ACTIVITY:
In the records below, find the line containing "Q54->L, again on" and the line containing "Close-up of Y11->F, laid"; please repeat exactly the lines from one to the other, both included, and nothing more.

═════ GIVEN DATA

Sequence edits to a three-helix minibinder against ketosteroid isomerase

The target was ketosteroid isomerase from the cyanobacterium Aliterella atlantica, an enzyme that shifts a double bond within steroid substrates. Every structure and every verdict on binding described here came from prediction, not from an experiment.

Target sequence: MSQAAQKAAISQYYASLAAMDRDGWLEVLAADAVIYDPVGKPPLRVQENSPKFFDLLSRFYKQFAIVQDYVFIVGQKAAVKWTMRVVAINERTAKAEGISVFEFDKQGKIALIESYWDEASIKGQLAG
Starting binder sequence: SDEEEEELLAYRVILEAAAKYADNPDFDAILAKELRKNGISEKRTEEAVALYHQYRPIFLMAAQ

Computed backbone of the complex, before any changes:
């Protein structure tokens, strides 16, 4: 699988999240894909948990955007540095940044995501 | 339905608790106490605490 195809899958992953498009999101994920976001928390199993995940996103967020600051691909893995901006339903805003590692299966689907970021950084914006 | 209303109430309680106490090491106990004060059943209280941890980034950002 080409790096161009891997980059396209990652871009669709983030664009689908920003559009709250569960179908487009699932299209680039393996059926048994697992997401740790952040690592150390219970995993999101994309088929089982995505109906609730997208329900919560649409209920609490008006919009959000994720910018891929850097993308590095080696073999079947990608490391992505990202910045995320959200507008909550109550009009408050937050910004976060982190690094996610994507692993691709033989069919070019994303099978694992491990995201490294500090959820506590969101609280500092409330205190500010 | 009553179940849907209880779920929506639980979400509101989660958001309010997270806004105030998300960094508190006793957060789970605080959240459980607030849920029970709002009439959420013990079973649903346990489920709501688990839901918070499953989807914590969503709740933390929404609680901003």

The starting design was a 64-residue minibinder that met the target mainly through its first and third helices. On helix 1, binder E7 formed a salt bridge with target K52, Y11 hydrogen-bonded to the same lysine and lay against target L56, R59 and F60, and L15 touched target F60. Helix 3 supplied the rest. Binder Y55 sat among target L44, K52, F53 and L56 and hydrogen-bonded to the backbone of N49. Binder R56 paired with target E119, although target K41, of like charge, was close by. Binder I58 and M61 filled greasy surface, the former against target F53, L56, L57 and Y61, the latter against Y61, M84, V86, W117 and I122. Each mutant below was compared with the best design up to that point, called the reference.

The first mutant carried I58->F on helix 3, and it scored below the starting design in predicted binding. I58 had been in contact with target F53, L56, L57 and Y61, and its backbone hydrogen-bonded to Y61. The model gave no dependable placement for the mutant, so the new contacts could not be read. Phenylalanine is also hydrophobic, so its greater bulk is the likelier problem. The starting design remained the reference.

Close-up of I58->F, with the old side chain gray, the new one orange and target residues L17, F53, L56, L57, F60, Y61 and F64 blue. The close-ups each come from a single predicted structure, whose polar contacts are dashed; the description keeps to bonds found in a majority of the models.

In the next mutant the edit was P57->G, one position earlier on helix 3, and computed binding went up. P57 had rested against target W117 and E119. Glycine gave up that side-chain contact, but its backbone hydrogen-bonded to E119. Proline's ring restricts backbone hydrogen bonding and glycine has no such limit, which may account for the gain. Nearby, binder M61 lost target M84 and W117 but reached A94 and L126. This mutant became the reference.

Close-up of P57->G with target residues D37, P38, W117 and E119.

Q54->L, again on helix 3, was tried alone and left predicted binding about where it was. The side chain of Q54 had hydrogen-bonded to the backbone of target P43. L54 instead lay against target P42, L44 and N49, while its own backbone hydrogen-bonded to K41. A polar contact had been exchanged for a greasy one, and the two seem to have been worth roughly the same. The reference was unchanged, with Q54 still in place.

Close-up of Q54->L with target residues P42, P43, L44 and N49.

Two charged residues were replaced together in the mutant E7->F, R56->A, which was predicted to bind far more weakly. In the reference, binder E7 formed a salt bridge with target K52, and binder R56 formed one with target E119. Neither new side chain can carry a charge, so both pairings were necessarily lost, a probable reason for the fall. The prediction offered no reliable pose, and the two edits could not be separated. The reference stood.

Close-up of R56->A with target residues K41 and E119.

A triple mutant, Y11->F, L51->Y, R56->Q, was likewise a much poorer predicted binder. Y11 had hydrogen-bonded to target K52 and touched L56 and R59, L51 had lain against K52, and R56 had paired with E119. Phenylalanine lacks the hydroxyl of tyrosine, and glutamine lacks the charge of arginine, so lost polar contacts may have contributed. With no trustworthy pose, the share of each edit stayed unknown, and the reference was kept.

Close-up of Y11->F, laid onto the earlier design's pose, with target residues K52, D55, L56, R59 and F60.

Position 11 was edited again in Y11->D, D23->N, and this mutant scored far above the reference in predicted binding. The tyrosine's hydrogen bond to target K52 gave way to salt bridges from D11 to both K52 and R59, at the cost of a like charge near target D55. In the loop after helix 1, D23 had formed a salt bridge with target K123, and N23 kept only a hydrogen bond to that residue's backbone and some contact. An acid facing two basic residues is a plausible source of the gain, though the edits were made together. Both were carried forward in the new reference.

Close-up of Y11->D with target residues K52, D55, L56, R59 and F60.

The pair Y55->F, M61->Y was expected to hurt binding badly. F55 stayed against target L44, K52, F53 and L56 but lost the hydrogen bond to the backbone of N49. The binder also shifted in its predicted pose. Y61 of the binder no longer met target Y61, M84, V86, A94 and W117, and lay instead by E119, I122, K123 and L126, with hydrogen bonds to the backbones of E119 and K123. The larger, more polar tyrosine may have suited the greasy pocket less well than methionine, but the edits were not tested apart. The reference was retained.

══════════

RESPONSE TO THIS EXERCISE:
Q54->L, again on helix 3, was tried alone and left predicted binding about where it was. The side chain of Q54 had hydrogen-bonded to the backbone of target P43. L54 instead lay against target P42, L44 and N49, while its own backbone hydrogen-bonded to K41. A polar contact had been exchanged for a greasy one, and the two seem to have been worth roughly the same. The reference was unchanged, with Q54 still in place.

Close-up of Q54->L with target residues P42, P43, L44 and N49.

Two charged residues were replaced together in the mutant E7->F, R56->A, which was predicted to bind far more weakly. In the reference, binder E7 formed a salt bridge with target K52, and binder R56 formed one with target E119. Neither new side chain can carry a charge, so both pairings were necessarily lost, a probable reason for the fall. The prediction offered no reliable pose, and the two edits could not be separated. The reference stood.

Close-up of R56->A with target residues K41 and E119.

A triple mutant, Y11->F, L51->Y, R56->Q, was likewise a much poorer predicted binder. Y11 had hydrogen-bonded to target K52 and touched L56 and R59, L51 had lain against K52, and R56 had paired with E119. Phenylalanine lacks the hydroxyl of tyrosine, and glutamine lacks the charge of arginine, so lost polar contacts may have contributed. With no trustworthy pose, the share of each edit stayed unknown, and the reference was kept.

Close-up of Y11->F, laid onto the earlier design's pose, with target residues K52, D55, L56, R59 and F60.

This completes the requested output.